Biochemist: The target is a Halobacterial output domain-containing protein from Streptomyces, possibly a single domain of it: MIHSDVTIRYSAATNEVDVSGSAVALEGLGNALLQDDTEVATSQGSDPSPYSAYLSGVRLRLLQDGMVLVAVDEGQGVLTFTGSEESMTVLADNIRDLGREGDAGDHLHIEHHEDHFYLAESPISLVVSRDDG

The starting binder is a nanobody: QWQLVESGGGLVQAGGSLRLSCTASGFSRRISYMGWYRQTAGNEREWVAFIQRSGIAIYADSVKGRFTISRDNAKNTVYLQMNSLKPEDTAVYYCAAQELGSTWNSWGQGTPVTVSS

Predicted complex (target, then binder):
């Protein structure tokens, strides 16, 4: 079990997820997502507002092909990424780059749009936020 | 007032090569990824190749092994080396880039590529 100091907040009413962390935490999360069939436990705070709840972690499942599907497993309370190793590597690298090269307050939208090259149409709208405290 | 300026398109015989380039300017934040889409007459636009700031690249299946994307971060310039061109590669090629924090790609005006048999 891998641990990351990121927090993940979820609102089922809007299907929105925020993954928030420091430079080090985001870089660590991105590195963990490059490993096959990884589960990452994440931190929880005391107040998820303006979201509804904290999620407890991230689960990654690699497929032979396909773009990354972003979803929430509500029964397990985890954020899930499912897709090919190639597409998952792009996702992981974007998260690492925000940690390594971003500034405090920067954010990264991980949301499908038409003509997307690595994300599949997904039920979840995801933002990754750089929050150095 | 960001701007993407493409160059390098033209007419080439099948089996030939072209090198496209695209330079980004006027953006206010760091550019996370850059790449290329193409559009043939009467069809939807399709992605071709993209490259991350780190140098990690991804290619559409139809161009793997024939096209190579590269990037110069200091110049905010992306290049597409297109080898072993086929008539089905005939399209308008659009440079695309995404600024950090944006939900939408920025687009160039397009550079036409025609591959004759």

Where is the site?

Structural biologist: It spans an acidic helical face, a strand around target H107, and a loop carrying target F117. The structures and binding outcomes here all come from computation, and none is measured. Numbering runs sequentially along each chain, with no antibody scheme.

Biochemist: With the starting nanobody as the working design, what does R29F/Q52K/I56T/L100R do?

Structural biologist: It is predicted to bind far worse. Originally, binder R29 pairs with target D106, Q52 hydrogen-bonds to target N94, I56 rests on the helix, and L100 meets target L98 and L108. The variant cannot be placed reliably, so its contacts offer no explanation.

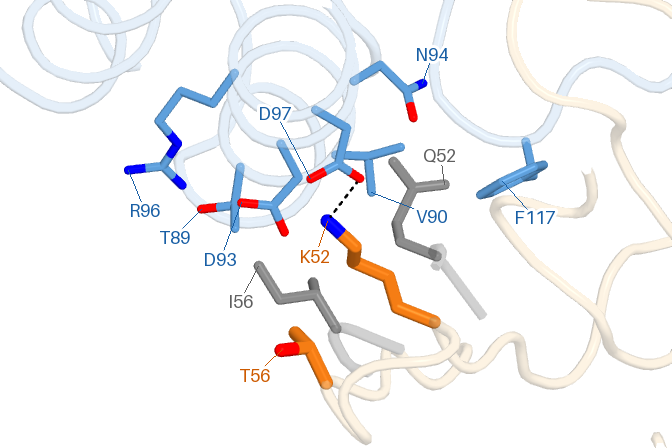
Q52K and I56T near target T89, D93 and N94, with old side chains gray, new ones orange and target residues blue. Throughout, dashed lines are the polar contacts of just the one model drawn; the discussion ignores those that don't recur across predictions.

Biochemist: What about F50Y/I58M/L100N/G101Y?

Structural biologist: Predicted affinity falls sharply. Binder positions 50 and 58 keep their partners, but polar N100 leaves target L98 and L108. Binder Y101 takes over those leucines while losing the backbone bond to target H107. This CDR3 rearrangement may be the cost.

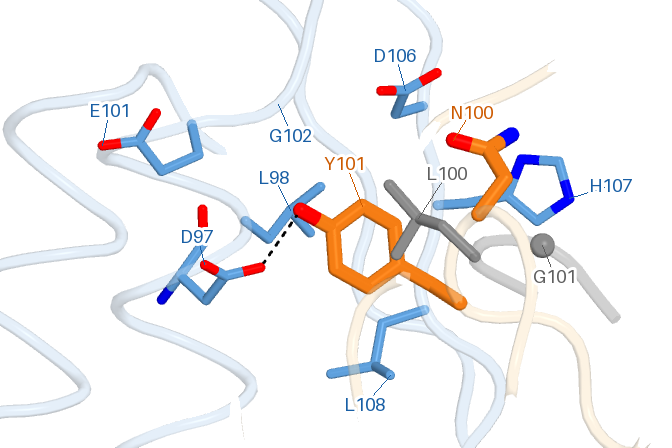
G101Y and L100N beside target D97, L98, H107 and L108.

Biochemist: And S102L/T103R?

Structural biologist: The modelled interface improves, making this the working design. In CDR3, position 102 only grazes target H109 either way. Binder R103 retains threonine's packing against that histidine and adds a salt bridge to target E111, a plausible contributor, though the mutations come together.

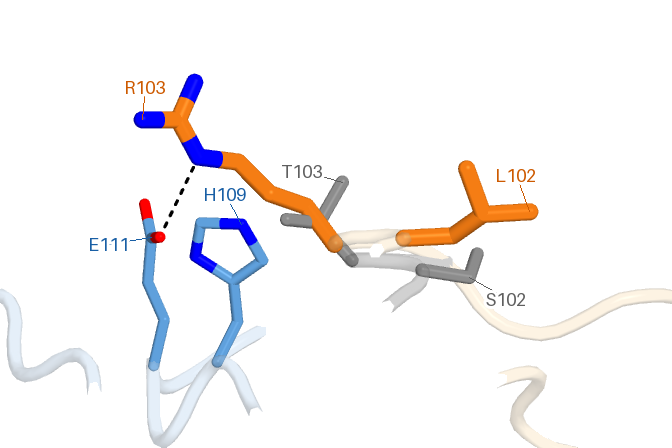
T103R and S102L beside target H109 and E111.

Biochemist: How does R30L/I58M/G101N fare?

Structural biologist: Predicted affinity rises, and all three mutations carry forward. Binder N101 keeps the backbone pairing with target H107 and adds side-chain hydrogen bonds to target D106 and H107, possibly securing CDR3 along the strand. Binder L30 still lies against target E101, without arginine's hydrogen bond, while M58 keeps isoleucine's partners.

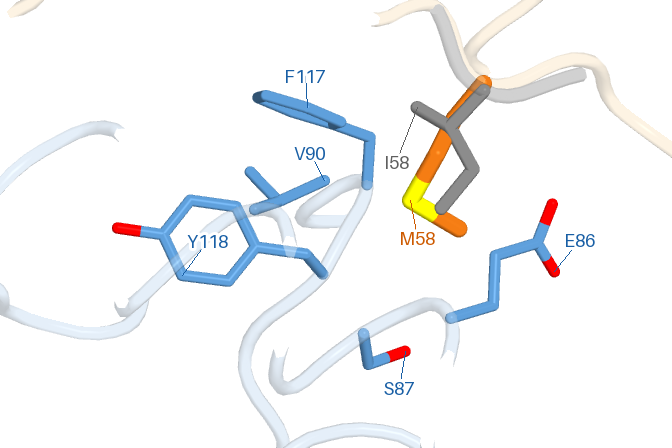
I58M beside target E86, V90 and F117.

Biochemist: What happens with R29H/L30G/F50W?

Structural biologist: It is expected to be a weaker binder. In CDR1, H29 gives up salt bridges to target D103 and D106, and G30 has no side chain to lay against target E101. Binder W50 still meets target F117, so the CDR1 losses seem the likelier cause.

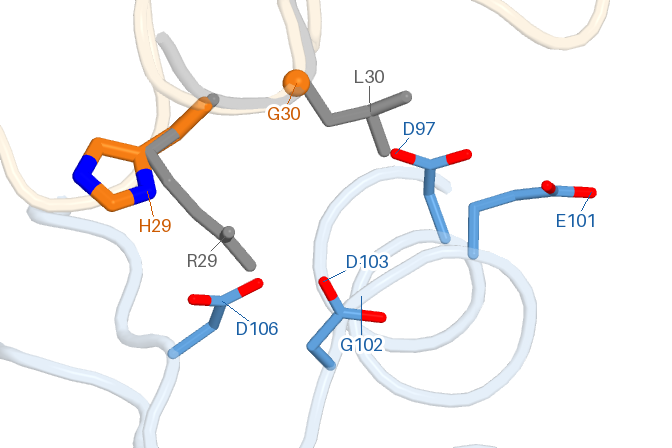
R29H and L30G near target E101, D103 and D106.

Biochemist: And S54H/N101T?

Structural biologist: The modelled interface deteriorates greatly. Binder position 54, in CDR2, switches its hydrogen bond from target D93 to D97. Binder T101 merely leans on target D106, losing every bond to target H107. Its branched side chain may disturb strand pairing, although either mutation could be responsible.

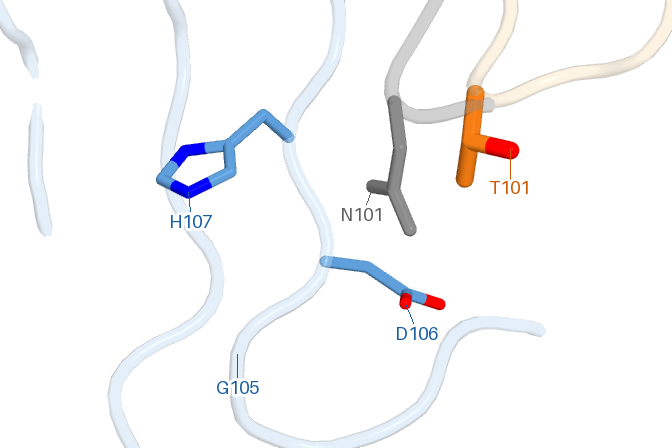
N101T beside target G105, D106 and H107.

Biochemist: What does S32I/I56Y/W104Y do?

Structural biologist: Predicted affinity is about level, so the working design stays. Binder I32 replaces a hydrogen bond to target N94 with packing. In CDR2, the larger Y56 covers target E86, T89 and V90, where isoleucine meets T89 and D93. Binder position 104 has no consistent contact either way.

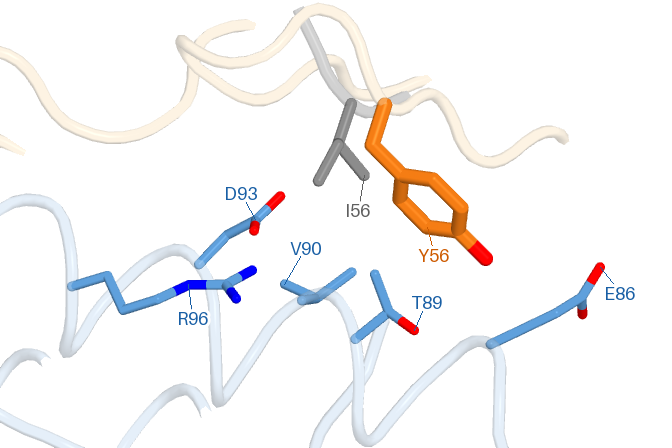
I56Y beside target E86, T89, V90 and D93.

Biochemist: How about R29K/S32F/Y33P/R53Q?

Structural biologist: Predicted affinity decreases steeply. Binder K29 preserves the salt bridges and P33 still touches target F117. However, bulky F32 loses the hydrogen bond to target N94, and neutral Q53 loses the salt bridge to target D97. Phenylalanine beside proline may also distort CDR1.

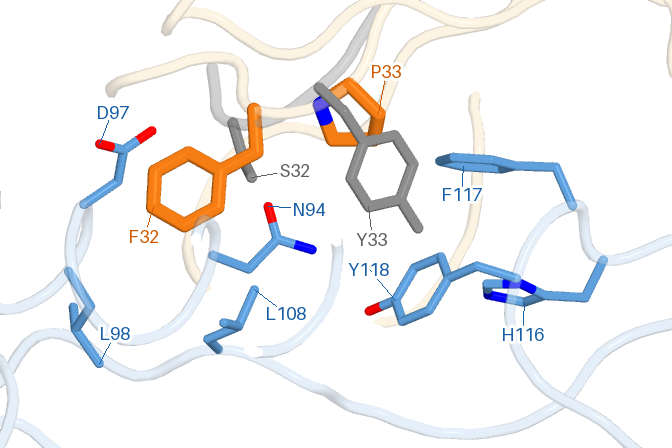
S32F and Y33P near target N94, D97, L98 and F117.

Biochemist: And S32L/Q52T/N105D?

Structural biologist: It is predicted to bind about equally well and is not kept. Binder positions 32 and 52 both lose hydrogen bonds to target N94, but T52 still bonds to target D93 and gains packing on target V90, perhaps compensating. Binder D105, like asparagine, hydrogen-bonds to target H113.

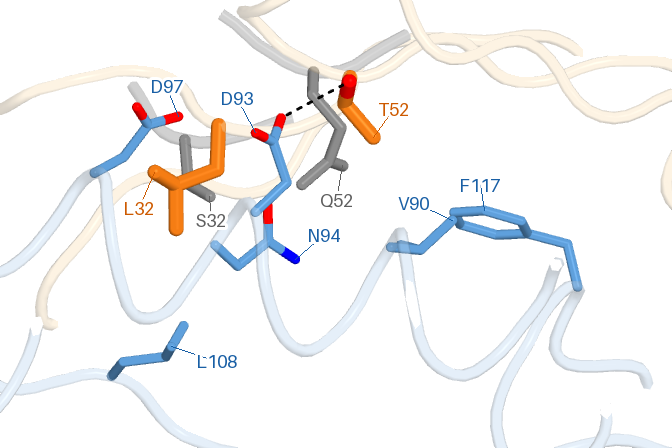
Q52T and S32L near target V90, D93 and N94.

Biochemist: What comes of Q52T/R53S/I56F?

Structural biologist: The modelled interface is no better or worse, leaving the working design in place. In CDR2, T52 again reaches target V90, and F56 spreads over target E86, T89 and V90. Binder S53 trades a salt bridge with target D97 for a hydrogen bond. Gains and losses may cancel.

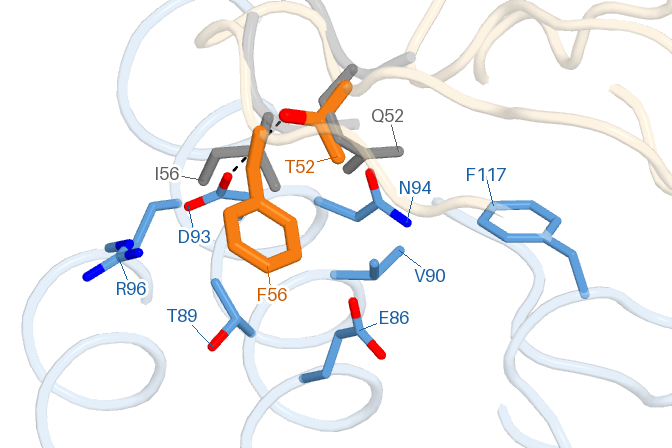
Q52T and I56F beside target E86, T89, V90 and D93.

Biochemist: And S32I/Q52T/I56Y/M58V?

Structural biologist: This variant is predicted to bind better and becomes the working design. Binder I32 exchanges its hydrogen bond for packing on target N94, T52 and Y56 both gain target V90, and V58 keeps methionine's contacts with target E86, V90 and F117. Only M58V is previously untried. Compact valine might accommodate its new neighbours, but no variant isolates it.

──────

- [TASK GOAL]: All that should appear in the answer is the lines above from the line with "Biochemist: How about R29K/S32F/Y33P/R53Q?" through the line with "Biochemist: And S32I/Q52T/I56Y/M58V?", retyped exactly, pictures left out.

- [WRITTEN RESPONSE]:
Biochemist: How about R29K/S32F/Y33P/R53Q?

Structural biologist: Predicted affinity decreases steeply. Binder K29 preserves the salt bridges and P33 still touches target F117. However, bulky F32 loses the hydrogen bond to target N94, and neutral Q53 loses the salt bridge to target D97. Phenylalanine beside proline may also distort CDR1.

S32F and Y33P near target N94, D97, L98 and F117.

Biochemist: And S32L/Q52T/N105D?

Structural biologist: It is predicted to bind about equally well and is not kept. Binder positions 32 and 52 both lose hydrogen bonds to target N94, but T52 still bonds to target D93 and gains packing on target V90, perhaps compensating. Binder D105, like asparagine, hydrogen-bonds to target H113.

Q52T and S32L near target V90, D93 and N94.

Biochemist: What comes of Q52T/R53S/I56F?

Structural biologist: The modelled interface is no better or worse, leaving the working design in place. In CDR2, T52 again reaches target V90, and F56 spreads over target E86, T89 and V90. Binder S53 trades a salt bridge with target D97 for a hydrogen bond. Gains and losses may cancel.

Q52T and I56F beside target E86, T89, V90 and D93.

Biochemist: And S32I/Q52T/I56Y/M58V?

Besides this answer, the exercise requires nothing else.